Minuten später schloß S. Exz. der Herr Parlamentspräsident Cavalheiro Adalberto de Gumucio die Sitzung.Wir werden morgen über die patriotische Zeremonie berichten, die I. Exzn. die Herren Abgeordneten der Progressiven Republikanischen Partei in den frühen Morgenstunden vor der Gedenktafel für den Eisernen Marschall in Campo Grande abgehalten haben.«
III
»Da ist kein Komma zuviel oder zuwenig«, sagt Epaminondas Gonçalves. Mehr als Befriedigung: Erleichterung drückt sich in seinem Gesicht aus, als hätte er von diesem Text, den ihm der Journalist, ohne Unterbrechung durch Niesanfälle, an einem Stück vorgelesen hat, das Schlimmste erwartet. »Ich gratuliere.«
»Wahr oder falsch, diese Geschichte ist phantastisch«, brummt der Journalist, der ihn nicht zu hören scheint. »Daß sich ein Scharlatan, der in Salvador durch die Straßen lief und behauptete, die Knochen seien die Schrift der Seele, und der in den Kneipen Anarchie und Atheismus predigte, als englischer Agent herausstellt, der mit den Sebastianiten komplottiert, um die Monarchie wiedereinzuführen, und der dann bei lebendigem Leib verbrannt im Sertão auftaucht: ist das nicht phantastisch?«
»Ja«, nickt der Chef der Progressiven Republikanischen Partei.

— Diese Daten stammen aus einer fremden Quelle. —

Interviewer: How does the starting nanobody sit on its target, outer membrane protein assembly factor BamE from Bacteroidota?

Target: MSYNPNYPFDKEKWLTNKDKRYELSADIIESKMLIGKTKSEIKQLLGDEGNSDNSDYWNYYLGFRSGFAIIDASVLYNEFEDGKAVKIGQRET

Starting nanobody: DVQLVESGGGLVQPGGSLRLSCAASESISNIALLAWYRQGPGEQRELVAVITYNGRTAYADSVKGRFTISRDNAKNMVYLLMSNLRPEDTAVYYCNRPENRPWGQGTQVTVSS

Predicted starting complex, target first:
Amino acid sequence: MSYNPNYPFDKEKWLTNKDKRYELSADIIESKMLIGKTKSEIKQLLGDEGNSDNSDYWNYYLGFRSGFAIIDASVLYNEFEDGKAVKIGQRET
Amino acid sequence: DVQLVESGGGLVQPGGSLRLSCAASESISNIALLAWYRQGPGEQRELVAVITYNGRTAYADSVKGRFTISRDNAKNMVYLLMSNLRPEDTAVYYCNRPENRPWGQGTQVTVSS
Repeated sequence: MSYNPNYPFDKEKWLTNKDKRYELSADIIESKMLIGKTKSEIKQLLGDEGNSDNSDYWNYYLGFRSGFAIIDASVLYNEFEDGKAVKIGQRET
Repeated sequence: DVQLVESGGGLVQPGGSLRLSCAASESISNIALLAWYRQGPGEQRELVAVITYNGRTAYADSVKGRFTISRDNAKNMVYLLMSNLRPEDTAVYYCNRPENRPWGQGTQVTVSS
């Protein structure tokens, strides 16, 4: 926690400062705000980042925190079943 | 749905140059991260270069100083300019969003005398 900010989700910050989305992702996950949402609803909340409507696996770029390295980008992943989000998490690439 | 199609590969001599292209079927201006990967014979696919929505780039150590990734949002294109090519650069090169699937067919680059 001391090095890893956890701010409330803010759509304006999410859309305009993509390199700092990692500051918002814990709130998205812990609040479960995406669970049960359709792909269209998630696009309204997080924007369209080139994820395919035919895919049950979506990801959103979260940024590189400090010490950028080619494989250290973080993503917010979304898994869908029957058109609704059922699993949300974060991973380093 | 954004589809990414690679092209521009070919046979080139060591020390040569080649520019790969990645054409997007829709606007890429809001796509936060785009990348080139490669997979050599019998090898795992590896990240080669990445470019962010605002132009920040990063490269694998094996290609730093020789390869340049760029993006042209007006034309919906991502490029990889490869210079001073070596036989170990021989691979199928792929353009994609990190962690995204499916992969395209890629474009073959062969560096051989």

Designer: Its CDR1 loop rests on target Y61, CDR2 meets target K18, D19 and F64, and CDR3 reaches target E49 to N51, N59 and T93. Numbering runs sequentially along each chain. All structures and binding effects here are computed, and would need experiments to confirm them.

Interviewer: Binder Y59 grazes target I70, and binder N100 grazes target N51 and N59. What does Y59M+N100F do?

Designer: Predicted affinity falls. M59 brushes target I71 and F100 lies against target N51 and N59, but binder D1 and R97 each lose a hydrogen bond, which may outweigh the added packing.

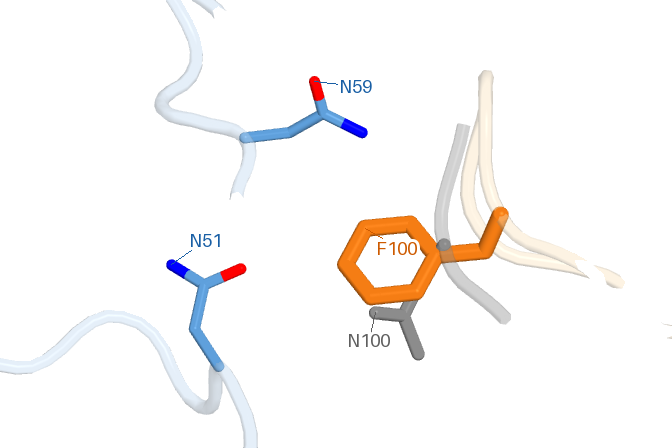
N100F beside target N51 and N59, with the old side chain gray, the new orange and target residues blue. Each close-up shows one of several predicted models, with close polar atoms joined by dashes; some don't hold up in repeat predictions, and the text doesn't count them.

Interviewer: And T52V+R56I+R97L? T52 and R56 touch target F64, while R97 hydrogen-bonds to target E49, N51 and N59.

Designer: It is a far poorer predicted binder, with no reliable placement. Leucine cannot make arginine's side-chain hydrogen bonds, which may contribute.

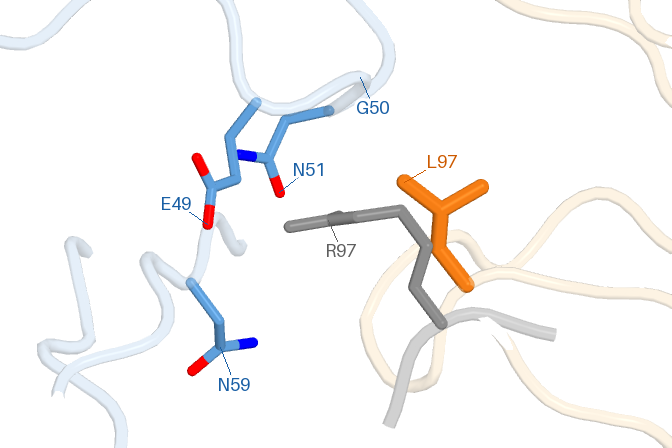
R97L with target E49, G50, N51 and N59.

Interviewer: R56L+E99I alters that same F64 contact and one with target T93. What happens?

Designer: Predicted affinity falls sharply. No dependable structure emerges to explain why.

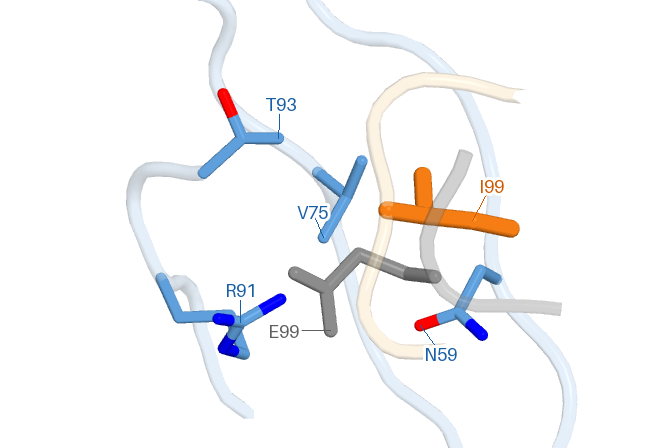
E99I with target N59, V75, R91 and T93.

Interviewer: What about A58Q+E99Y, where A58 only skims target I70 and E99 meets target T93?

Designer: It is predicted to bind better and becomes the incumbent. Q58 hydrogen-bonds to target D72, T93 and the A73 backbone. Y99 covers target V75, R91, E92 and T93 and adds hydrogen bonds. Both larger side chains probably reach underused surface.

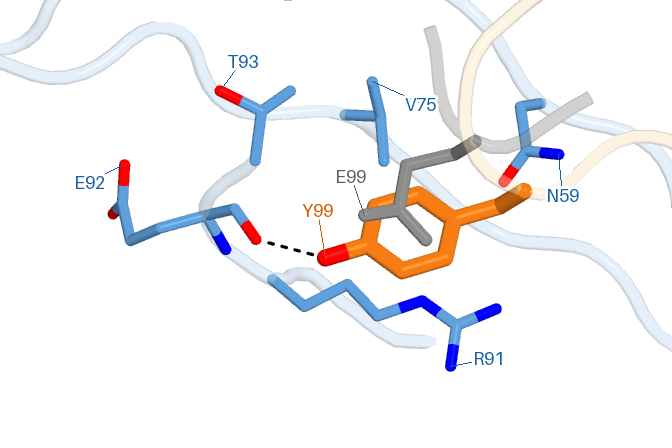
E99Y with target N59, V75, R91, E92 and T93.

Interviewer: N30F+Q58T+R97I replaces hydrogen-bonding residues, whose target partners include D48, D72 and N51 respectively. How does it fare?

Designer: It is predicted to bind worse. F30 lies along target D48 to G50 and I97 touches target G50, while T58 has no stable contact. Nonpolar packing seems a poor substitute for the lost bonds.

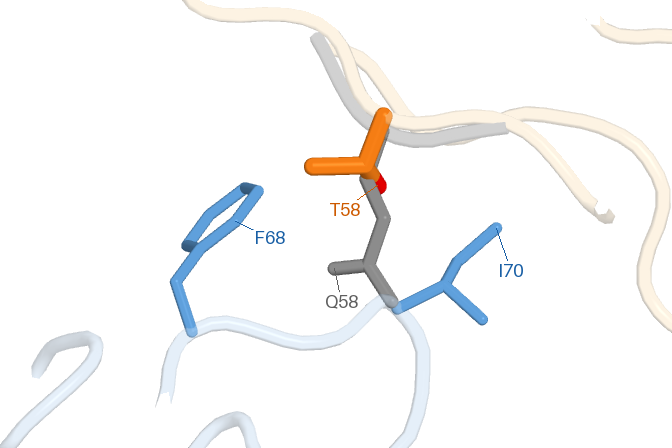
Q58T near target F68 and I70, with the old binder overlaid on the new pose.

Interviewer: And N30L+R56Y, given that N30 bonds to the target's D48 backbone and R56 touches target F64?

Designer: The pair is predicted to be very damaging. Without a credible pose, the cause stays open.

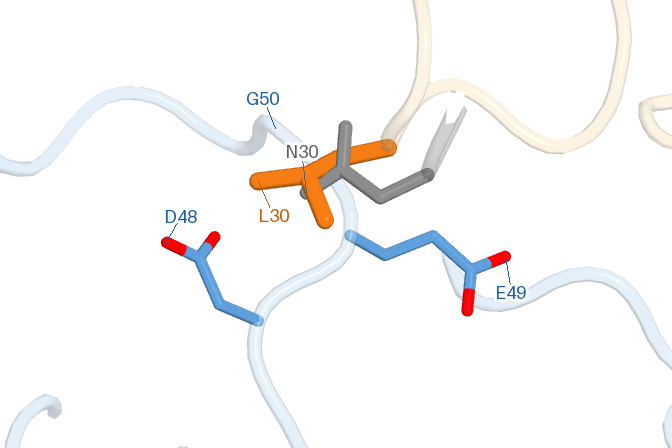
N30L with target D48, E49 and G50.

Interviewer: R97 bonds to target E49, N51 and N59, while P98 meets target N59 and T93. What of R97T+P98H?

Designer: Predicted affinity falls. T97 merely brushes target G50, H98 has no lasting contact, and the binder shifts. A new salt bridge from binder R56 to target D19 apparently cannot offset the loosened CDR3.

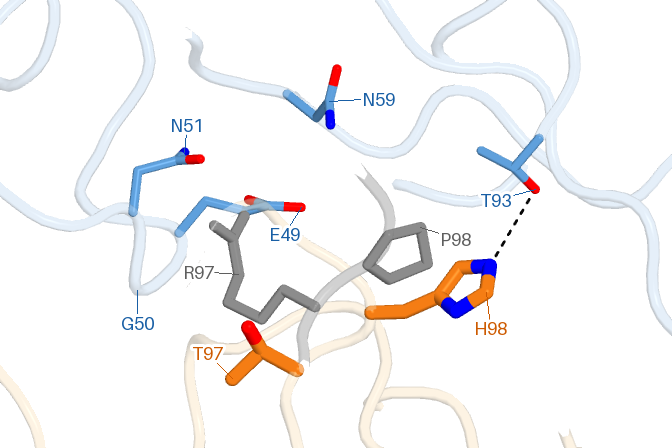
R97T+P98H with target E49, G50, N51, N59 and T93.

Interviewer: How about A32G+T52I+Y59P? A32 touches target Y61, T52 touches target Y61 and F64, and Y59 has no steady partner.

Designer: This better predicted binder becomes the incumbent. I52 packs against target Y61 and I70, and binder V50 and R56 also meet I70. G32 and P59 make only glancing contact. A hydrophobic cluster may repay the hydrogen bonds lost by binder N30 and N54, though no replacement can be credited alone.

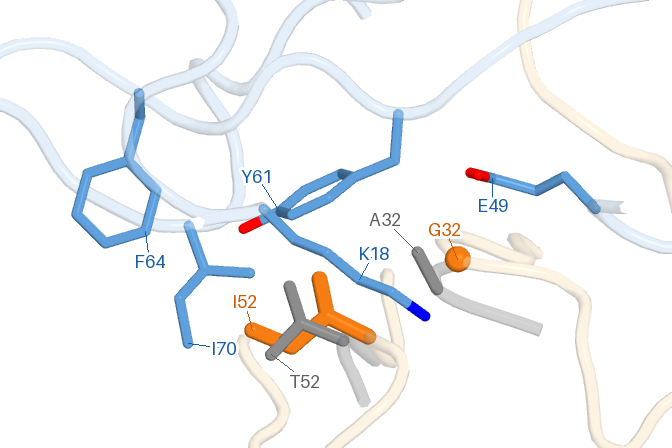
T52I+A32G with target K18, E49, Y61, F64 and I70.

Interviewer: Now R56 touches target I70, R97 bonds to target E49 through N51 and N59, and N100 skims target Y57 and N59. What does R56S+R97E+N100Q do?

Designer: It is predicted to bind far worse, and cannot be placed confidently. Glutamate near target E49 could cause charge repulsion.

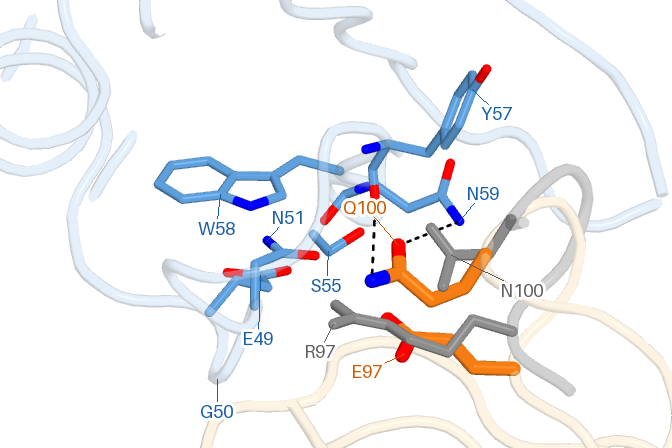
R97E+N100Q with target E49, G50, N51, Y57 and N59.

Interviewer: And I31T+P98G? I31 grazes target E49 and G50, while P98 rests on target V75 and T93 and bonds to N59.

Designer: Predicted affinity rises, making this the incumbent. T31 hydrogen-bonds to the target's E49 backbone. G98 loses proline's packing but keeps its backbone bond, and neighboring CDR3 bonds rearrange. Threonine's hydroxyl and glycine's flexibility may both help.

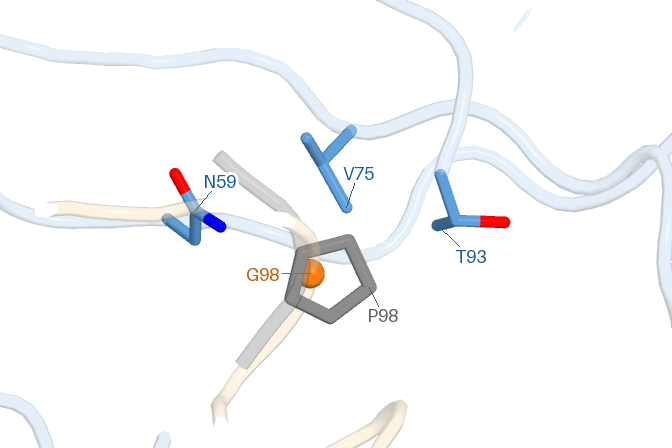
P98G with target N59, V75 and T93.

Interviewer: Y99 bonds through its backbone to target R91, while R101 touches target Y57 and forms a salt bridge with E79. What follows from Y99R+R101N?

»Und noch phantastischer, daß Leute, die dem Anschein nach nur eine Gruppe von Fanatikern sind, ein ganzes, mit Kanonen und Maschinengewehren ausgerüstetes Bataillon dezimieren und in die Flucht schlagen. Phantastisch, ja. Aber vor allem erschreckend für die Zukunft dieses Landes.«
Die Hitze hat zugenommen, das Gesicht des kurzsichtigen Journalisten ist mit Schweiß bedeckt. Er wischt sich ab mit dem Bettuch, das er statt eines Taschentuchs benützt, dann reibt er seine beschlagenen Brillengläser an der verknitterten Hemdbrust trocken.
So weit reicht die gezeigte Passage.